WHAT IS EXPECTED | For the data that follows, print the line with "A52→V near target", the line with "User: And S50→E + V106→Y?", and all lines between them, exactly as they stand. Omit pictures and add nothing.

DATASET RECORDS |
□ □ □ □

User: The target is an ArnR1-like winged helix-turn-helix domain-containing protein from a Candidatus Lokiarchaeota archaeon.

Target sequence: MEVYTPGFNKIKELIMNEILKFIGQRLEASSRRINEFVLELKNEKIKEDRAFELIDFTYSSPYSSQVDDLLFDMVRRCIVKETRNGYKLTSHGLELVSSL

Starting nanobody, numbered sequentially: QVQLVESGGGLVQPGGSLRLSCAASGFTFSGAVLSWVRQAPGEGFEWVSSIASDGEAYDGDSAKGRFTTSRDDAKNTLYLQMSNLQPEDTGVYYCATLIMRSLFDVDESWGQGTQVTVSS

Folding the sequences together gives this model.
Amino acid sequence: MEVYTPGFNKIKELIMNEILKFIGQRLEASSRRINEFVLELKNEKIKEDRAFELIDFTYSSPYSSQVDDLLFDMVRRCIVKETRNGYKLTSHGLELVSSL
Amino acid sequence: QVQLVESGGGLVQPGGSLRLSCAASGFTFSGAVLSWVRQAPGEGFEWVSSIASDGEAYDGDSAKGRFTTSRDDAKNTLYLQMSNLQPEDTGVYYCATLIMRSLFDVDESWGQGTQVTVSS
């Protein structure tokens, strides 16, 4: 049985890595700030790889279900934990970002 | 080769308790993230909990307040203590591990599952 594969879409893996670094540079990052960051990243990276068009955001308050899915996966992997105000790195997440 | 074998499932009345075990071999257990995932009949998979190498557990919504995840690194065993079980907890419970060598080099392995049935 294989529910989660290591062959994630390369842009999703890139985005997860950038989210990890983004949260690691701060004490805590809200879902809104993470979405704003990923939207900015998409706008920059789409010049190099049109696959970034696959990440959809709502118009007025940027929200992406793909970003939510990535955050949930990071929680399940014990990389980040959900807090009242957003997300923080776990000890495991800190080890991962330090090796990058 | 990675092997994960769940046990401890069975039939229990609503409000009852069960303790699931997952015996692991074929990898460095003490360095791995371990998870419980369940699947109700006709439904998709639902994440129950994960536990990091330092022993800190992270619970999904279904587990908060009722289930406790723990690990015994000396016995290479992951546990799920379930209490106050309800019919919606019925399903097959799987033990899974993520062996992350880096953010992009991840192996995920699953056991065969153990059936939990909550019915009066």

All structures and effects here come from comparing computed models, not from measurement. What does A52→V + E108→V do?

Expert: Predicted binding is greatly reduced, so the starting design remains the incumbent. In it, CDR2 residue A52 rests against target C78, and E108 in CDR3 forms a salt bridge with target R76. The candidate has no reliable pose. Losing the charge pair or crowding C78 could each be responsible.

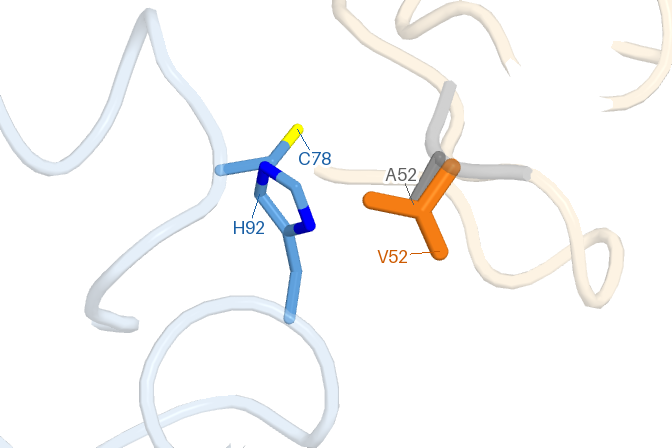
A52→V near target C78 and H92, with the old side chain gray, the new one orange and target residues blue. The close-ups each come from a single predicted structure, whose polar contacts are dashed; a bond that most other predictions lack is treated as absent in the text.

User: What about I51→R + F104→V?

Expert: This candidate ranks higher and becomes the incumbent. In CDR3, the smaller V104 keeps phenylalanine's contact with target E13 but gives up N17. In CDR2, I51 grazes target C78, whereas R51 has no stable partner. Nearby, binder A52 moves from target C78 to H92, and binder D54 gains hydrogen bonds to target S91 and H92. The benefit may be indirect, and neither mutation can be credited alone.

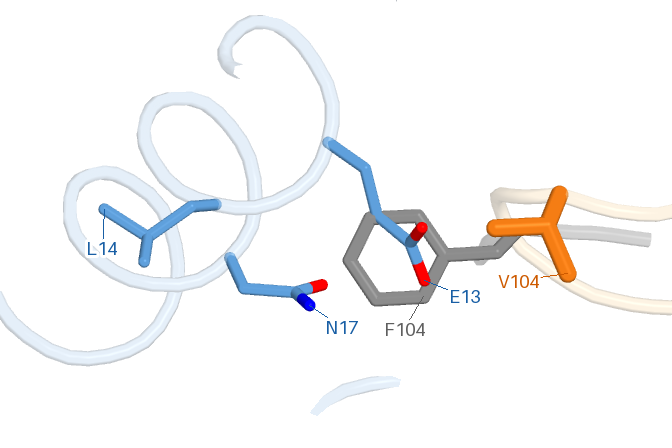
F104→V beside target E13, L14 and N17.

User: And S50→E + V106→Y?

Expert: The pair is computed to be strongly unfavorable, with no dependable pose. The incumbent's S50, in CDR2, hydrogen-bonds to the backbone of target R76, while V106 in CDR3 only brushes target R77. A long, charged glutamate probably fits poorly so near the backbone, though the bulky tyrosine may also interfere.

□ □ □ □

TASK ANSWER |
A52→V near target C78 and H92, with the old side chain gray, the new one orange and target residues blue. The close-ups each come from a single predicted structure, whose polar contacts are dashed; a bond that most other predictions lack is treated as absent in the text.

User: What about I51→R + F104→V?

Expert: This candidate ranks higher and becomes the incumbent. In CDR3, the smaller V104 keeps phenylalanine's contact with target E13 but gives up N17. In CDR2, I51 grazes target C78, whereas R51 has no stable partner. Nearby, binder A52 moves from target C78 to H92, and binder D54 gains hydrogen bonds to target S91 and H92. The benefit may be indirect, and neither mutation can be credited alone.

F104→V beside target E13, L14 and N17.

User: And S50→E + V106→Y?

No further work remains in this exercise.